(Dataset records)
BEGIN
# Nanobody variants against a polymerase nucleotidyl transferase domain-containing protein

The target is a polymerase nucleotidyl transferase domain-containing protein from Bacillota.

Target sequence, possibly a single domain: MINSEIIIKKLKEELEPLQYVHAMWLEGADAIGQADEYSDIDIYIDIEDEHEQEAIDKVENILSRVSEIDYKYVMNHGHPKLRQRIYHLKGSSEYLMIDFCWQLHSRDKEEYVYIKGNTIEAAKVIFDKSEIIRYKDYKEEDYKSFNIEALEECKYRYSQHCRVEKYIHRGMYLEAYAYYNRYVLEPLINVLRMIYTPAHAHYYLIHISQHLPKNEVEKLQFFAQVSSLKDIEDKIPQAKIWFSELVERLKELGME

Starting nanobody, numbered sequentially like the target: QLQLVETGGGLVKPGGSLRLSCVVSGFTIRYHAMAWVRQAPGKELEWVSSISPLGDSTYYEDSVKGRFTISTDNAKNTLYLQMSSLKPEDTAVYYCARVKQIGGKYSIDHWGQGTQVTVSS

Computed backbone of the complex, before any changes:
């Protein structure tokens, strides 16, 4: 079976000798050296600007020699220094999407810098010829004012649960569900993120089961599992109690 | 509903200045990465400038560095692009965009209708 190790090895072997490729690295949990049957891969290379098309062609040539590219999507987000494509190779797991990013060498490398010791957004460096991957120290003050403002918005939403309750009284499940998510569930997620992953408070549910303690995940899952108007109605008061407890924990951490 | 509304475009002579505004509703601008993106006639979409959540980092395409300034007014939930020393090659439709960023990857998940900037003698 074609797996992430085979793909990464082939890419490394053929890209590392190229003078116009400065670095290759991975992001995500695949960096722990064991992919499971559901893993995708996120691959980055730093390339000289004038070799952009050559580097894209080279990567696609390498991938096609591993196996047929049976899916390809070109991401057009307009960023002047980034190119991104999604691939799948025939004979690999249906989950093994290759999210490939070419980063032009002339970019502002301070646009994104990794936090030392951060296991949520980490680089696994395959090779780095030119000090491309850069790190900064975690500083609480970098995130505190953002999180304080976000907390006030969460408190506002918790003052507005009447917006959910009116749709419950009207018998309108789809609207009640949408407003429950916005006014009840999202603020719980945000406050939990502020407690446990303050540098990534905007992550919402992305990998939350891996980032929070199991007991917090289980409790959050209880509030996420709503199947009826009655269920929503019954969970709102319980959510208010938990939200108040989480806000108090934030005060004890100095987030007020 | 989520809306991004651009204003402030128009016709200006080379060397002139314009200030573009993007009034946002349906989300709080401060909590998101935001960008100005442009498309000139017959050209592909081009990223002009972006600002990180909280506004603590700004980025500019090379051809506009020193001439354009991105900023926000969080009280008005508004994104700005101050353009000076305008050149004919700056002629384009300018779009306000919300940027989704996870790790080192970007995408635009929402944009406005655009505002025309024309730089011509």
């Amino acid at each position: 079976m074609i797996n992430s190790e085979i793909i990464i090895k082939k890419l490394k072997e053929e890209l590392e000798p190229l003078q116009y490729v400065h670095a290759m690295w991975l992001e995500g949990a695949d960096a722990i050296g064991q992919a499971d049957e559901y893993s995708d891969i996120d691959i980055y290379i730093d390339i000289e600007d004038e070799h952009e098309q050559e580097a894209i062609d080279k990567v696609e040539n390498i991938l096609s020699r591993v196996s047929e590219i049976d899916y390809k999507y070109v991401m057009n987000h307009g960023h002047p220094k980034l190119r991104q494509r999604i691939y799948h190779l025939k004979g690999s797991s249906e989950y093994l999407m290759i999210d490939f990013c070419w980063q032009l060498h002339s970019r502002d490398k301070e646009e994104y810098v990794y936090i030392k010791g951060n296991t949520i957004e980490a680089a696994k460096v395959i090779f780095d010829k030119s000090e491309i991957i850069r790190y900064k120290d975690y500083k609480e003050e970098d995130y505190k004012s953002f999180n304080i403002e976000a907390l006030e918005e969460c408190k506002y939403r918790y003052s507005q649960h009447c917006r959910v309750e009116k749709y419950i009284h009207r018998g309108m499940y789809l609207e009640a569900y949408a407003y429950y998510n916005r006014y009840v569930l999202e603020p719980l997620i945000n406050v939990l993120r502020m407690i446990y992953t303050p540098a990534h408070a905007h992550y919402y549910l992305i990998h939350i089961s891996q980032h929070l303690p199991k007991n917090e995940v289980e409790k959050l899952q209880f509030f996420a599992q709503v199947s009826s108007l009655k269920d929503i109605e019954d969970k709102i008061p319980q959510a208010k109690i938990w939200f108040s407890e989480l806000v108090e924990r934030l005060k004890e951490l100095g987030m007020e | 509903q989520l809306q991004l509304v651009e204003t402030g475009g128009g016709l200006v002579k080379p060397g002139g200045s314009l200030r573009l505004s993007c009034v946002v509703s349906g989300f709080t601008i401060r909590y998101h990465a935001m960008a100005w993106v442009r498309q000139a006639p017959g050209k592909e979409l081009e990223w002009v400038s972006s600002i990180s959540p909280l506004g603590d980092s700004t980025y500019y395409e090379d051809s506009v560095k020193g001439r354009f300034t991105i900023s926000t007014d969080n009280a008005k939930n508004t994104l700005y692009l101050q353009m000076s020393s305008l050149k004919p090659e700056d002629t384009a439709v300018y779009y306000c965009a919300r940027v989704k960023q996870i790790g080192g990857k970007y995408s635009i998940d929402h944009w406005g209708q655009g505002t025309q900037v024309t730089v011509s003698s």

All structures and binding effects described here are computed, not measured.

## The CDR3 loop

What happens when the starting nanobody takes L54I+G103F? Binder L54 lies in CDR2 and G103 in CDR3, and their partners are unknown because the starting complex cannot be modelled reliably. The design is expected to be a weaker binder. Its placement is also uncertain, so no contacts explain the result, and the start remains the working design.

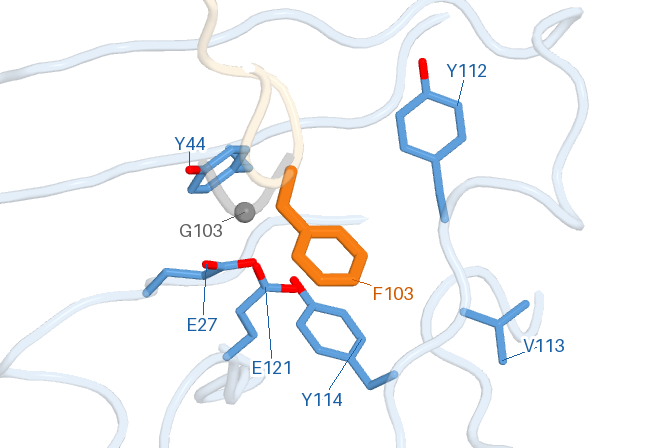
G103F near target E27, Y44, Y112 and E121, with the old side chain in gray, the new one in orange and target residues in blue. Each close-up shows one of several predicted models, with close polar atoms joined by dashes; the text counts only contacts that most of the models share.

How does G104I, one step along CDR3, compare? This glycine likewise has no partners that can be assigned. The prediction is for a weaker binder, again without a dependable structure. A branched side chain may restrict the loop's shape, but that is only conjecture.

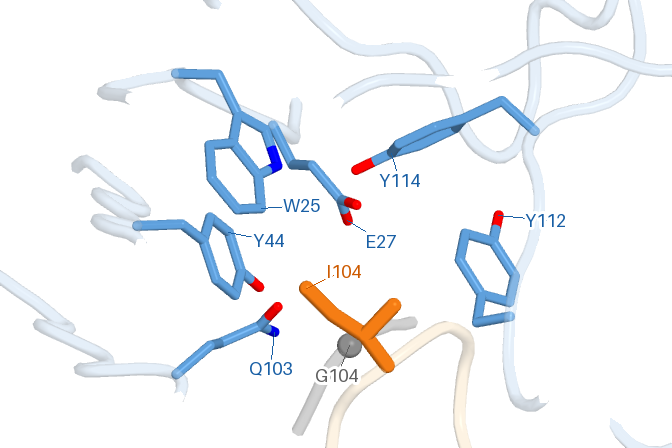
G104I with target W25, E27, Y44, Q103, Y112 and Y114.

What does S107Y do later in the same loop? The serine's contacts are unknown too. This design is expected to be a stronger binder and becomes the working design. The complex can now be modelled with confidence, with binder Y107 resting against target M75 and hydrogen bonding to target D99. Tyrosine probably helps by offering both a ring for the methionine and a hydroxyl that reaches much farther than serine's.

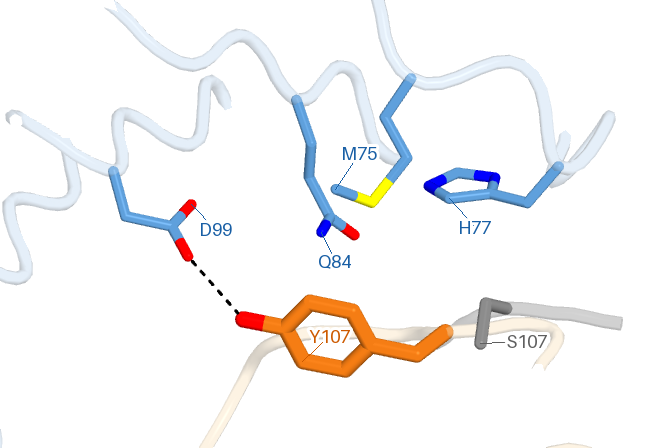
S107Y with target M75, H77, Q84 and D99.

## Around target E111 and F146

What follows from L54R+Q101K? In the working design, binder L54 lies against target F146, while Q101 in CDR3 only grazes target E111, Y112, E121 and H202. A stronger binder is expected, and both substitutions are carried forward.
END
What the task requires:
Count how many lines of the entries contain the word "nucleotidyl"; only the number should appear in the reply.

Final answer:
2